8. The dust image enhancement method based on perceptual consistency according to claim 6, characterized in that, When the perceptual consistency evaluation result indicates that the enhanced image has an overall anomaly, the step of re-enhancing the entire region and then re-determining the perceptual consistency evaluation result includes: When the perceptual consistency evaluation result indicates that the enhanced image has an overall anomaly, the entire region is re-enhanced. If the perceptual consistency evaluation result after re-enhancement still indicates that the enhanced image has an overall anomaly, then switch to the conservative enhancement model and perform re-enhancement on the entire region. If the perceptual consistency evaluation result after re-enhancing the entire region after switching to the conservative enhancement model is still that the enhanced image has an overall anomaly, then the global enhancement intensity should be reduced and the entire region should be re-enhanced. If the perceptual consistency evaluation result after re-enhancing the entire region after reducing the global enhancement intensity still indicates that the enhanced image has an overall anomaly, an enhancement unreliable warning message will be issued.
9. A dust image enhancement apparatus based on perceptual consistency, used to implement the dust image enhancement method based on perceptual consistency according to any one of claims 1 to 8, characterized in that, include: An acquisition module is used to acquire raw image information of the autonomous vehicle, wherein the raw image information includes at least dust interference information; The first perception reasoning module is used to perform first perception reasoning on the original image information to obtain the first perception reasoning result; The enhancement processing and second perception reasoning module is used to perform dust-containing image enhancement processing on the original image information to obtain an enhanced image, and to perform second perception reasoning on the enhanced image to obtain a second perception reasoning result; The perception consistency evaluation module is used to perform a perception consistency evaluation based on the first perception reasoning result and the second perception reasoning result, and obtain a perception consistency evaluation result. The closed-loop control decision module is used to determine the closed-loop control decision for the enhanced image based on the perception consistency evaluation result.

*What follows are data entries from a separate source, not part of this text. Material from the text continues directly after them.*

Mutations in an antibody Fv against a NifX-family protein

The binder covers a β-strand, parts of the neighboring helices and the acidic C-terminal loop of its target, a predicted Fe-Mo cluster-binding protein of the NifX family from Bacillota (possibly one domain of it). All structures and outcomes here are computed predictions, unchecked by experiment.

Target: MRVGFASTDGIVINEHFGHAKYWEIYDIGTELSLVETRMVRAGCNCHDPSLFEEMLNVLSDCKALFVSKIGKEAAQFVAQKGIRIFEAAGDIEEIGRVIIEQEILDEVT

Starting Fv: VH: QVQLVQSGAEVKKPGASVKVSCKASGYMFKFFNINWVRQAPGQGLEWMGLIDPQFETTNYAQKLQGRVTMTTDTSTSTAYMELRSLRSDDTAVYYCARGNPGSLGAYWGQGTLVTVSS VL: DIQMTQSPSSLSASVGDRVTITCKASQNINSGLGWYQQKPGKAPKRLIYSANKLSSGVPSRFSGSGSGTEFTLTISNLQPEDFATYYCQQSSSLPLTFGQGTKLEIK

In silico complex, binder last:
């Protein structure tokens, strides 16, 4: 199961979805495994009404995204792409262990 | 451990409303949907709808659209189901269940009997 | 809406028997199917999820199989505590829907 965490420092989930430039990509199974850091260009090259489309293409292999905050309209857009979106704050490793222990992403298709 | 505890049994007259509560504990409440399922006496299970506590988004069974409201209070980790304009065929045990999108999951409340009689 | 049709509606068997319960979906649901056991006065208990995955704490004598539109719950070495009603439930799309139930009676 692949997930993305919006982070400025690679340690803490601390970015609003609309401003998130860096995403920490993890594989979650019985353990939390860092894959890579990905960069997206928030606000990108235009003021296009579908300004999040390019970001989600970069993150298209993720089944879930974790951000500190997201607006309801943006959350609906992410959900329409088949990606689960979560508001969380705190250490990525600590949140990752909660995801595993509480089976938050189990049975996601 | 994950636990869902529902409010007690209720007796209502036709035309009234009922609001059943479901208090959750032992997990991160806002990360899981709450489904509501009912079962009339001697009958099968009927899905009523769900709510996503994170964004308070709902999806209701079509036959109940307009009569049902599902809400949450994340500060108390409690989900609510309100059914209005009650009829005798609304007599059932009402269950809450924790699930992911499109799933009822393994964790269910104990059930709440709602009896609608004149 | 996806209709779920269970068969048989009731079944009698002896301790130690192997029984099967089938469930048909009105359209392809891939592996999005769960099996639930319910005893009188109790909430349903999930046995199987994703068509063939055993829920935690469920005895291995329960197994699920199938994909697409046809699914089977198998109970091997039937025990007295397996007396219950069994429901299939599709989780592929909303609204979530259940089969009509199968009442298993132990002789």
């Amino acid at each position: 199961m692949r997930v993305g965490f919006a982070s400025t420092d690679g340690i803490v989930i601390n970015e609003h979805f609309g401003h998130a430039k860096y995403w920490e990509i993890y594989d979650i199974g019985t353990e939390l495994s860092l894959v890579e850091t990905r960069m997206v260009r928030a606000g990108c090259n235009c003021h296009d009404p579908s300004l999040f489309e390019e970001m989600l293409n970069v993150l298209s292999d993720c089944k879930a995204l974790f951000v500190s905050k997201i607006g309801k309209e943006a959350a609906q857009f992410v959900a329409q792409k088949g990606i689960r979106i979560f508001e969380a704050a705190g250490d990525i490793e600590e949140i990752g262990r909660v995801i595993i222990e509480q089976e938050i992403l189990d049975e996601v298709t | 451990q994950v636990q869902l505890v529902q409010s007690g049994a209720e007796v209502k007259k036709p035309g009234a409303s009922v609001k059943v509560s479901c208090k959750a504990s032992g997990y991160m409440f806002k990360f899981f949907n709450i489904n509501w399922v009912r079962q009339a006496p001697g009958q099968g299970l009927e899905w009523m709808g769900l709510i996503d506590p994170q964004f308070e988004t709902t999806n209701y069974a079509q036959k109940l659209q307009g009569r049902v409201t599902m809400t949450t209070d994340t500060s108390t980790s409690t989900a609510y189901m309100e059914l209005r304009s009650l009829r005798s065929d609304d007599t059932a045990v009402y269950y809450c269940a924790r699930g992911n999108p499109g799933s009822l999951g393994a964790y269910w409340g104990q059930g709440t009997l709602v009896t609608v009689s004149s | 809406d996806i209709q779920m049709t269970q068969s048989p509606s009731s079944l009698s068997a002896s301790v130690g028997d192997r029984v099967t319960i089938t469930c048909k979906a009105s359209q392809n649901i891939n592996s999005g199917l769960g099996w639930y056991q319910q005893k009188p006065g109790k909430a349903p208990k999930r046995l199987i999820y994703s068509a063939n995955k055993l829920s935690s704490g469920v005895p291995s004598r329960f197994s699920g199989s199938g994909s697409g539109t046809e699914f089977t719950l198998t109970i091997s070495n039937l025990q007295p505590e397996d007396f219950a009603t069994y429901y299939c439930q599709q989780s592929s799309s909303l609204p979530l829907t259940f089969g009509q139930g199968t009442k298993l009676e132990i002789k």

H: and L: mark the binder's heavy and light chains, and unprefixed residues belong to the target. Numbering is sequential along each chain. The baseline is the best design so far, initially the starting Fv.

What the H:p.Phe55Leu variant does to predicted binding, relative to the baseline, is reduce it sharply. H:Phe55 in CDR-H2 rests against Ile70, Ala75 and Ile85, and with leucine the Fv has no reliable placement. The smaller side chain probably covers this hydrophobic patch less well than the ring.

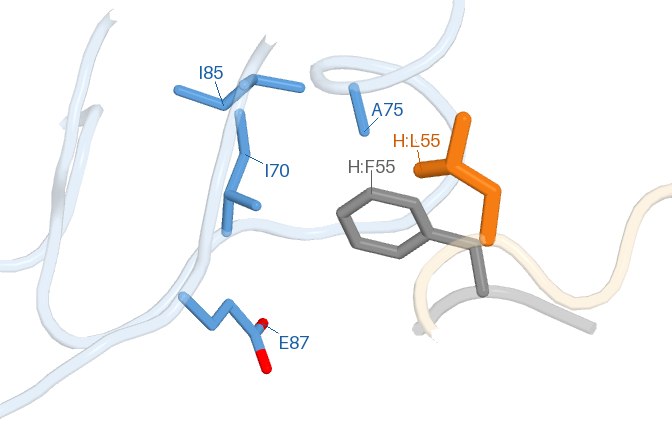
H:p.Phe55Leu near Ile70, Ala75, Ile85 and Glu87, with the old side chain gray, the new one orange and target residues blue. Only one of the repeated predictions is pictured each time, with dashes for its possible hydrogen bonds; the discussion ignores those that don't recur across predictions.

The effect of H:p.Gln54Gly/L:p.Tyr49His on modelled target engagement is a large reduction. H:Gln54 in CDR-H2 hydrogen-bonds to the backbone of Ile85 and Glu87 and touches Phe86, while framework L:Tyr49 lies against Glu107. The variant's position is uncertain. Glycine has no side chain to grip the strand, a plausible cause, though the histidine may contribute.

10. An unmanned vehicle-mounted system, characterized in that, include: The system includes a sensing device, an in-vehicle edge computing device, and a remote cockpit server. The sensing device is communicatively connected to the in-vehicle edge computing device, and the in-vehicle edge computing device is communicatively connected to the remote cockpit server. The in-vehicle edge computing device includes the dust image enhancement device based on perceptual consistency as described in claim 9. The sensing device is used to collect raw image information of the unmanned vehicle; The dust image enhancement device based on perceptual consistency in the vehicle-mounted edge computing device is used to perform first perceptual reasoning and enhancement processing of the dust-containing image and second perceptual reasoning based on the original image information of the autonomous vehicle, and to make closed-loop control decisions for the enhanced image based on the two perceptual reasoning results. The remote cockpit server is used to receive the image processing results of the closed-loop control decision based on the enhanced image output by the vehicle edge computing device.